Sebagian lagi pergi merantau ke daerah lain, membentuk komunitas baru. Mereka mengetahui bahwa asalnya adalah dari daerah Pakpak dan mengaku bahwa Pakpak adalah sukunya, namun sudah menjadi marga di suku lain.

Menurut cerita, nenek moyang dari Suku Pakpak adalah si Kada dan si Lona dari India Selatan. Mereka pergi merantau meninggalkan kampungnya dan terdampar di Pantai Barus dan terus masuk hingga ke tanah Pakpak.

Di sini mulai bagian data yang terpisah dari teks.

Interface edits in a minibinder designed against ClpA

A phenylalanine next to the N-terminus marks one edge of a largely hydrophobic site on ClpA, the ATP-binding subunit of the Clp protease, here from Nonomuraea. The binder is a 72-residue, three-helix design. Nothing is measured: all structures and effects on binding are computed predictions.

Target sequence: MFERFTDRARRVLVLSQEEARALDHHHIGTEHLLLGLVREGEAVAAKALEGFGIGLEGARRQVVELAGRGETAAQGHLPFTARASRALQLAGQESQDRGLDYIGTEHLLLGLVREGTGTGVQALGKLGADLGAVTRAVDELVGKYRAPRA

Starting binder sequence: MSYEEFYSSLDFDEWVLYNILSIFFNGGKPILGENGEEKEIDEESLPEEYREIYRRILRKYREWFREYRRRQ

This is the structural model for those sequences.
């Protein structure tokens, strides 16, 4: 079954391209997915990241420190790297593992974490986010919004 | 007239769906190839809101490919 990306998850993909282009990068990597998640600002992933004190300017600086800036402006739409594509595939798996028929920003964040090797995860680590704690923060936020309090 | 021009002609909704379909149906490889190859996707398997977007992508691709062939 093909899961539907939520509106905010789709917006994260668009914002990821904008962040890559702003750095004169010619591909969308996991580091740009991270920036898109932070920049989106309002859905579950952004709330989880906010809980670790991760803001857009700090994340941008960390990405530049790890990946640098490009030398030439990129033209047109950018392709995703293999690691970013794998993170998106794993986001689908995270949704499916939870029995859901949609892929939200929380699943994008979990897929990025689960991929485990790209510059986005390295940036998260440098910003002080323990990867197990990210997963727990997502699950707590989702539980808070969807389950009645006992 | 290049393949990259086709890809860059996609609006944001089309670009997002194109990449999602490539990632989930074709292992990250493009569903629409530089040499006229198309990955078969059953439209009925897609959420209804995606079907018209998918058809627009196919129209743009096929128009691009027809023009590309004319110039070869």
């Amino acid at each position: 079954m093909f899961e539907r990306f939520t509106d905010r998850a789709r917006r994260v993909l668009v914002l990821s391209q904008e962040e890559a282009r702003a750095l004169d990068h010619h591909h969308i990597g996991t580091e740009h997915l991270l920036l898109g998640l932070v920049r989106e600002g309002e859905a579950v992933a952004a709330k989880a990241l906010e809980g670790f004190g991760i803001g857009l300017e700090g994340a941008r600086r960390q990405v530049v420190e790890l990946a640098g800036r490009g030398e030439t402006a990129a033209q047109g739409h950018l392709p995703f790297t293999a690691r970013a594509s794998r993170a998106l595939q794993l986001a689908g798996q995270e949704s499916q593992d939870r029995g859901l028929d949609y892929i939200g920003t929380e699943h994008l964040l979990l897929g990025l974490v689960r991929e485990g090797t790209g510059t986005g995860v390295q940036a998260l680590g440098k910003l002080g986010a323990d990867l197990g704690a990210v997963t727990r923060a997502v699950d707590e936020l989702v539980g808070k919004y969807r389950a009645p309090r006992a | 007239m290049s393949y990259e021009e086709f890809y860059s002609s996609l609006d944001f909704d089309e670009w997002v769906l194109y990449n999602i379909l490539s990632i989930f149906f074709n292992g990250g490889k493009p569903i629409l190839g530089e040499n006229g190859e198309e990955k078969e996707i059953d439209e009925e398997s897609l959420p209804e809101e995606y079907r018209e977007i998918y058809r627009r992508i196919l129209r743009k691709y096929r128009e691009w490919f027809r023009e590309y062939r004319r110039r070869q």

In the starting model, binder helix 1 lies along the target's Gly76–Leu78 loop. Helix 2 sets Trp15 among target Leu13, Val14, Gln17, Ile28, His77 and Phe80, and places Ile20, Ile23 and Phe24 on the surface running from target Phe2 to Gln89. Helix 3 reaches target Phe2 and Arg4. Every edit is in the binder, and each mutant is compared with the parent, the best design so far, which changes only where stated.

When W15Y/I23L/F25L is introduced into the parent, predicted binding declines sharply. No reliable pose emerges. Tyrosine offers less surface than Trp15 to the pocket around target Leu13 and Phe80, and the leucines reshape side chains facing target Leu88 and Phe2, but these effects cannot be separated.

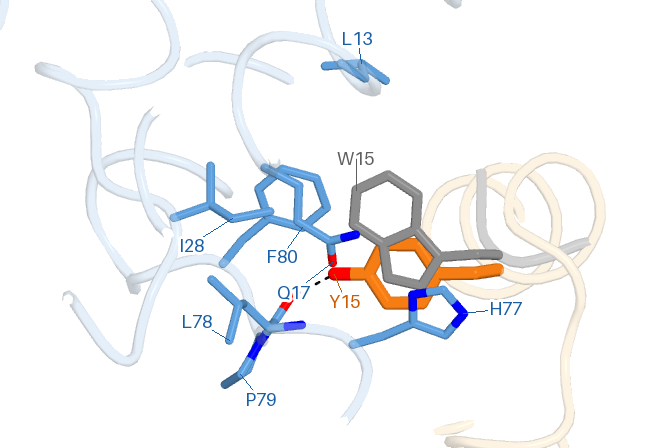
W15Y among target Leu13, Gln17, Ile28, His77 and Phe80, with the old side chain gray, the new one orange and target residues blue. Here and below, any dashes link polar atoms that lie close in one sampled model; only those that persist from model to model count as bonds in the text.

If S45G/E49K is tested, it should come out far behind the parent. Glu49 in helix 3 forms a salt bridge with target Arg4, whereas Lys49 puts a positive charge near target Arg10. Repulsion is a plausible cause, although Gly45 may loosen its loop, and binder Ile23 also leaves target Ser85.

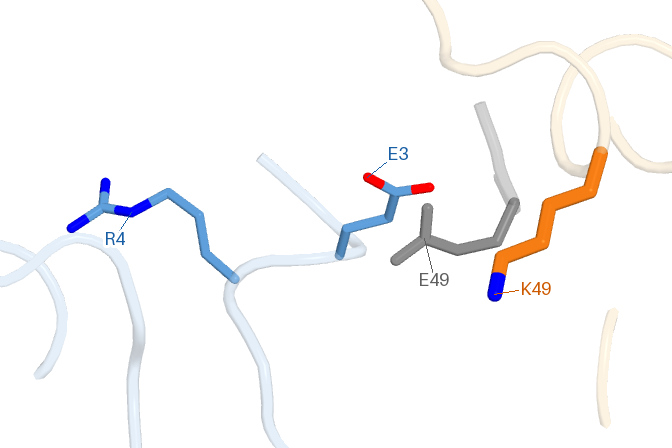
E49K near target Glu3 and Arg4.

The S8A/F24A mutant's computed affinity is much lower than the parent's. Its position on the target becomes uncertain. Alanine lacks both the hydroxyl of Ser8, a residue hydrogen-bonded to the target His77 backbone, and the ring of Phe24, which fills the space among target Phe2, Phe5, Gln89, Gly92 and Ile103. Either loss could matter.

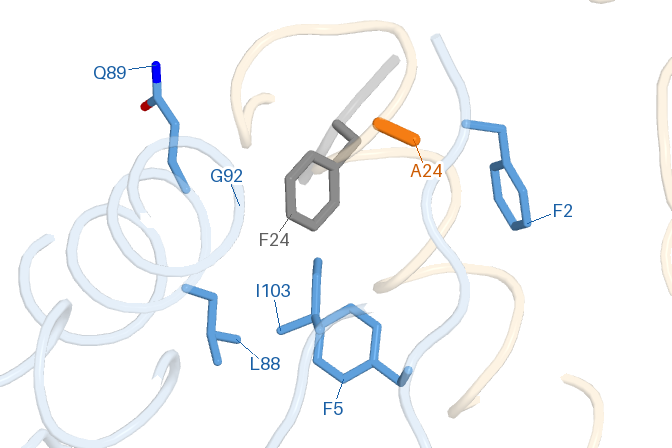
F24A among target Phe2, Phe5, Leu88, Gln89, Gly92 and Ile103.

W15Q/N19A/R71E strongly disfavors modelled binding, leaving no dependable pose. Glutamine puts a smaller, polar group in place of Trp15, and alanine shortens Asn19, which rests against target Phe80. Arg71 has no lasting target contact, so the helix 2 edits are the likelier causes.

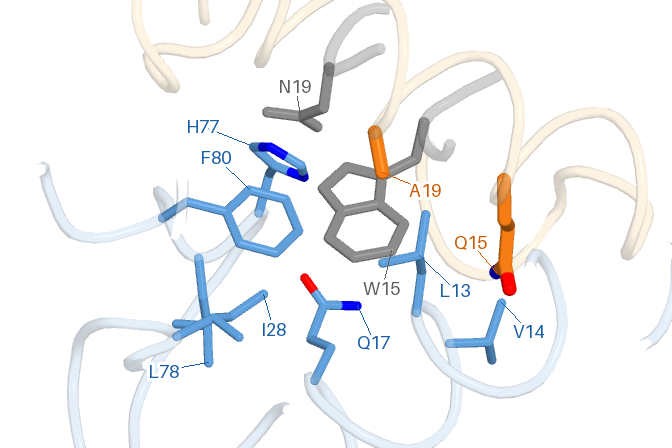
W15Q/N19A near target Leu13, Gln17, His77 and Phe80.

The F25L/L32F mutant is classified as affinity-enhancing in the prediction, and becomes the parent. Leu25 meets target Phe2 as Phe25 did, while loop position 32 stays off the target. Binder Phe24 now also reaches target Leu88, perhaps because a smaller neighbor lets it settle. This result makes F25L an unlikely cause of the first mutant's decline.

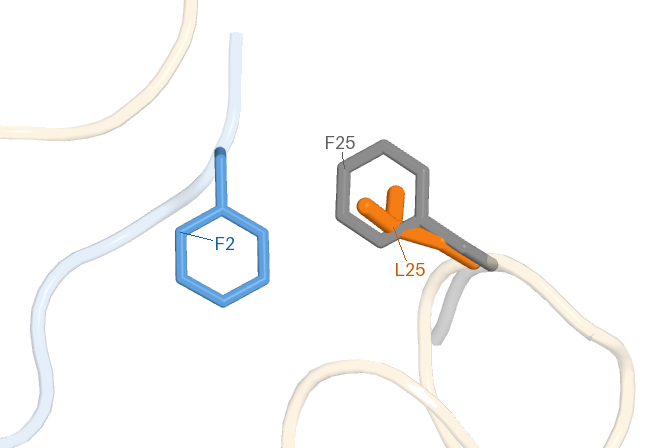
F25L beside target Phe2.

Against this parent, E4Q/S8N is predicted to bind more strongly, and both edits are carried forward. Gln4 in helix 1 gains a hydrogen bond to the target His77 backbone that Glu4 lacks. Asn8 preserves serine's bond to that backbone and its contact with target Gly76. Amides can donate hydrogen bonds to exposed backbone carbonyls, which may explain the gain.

Dari pernikahan mereka mempunyai seorang anak yang bernama HYANG. Itulah sebabnya nama Hyang adalah nama yang dikeramatkan di Suku Pakpak. Hyang pun dewasa dan kemudian menikah dengan putri Raja Barus. Dari pernikahan mereka, lahir 7 orang anak laki-laki dan 1 orang anak perempuan. Adapun nama dari anak Hyang dan putri raja Barus adalah :
1. Si Haji;
2. Perbaju Bigo;
3. Ranggar Jodi;
4. Mpu Bada;
5. Raja Pako;
6. Bata;
7. Sanggir;
8. Suari (anak perempuan).

Pada urutan ke empat terdapat nama Mpu Bada, Mpu Bada adalah yang terbesar di antara saudara-saudaranya yang lain, bahkan dari pihak suku Toba pun kadangkala mengklaim bahwa Mpu Bada adalah keturunan dari Parna dari Marga Sigalingging.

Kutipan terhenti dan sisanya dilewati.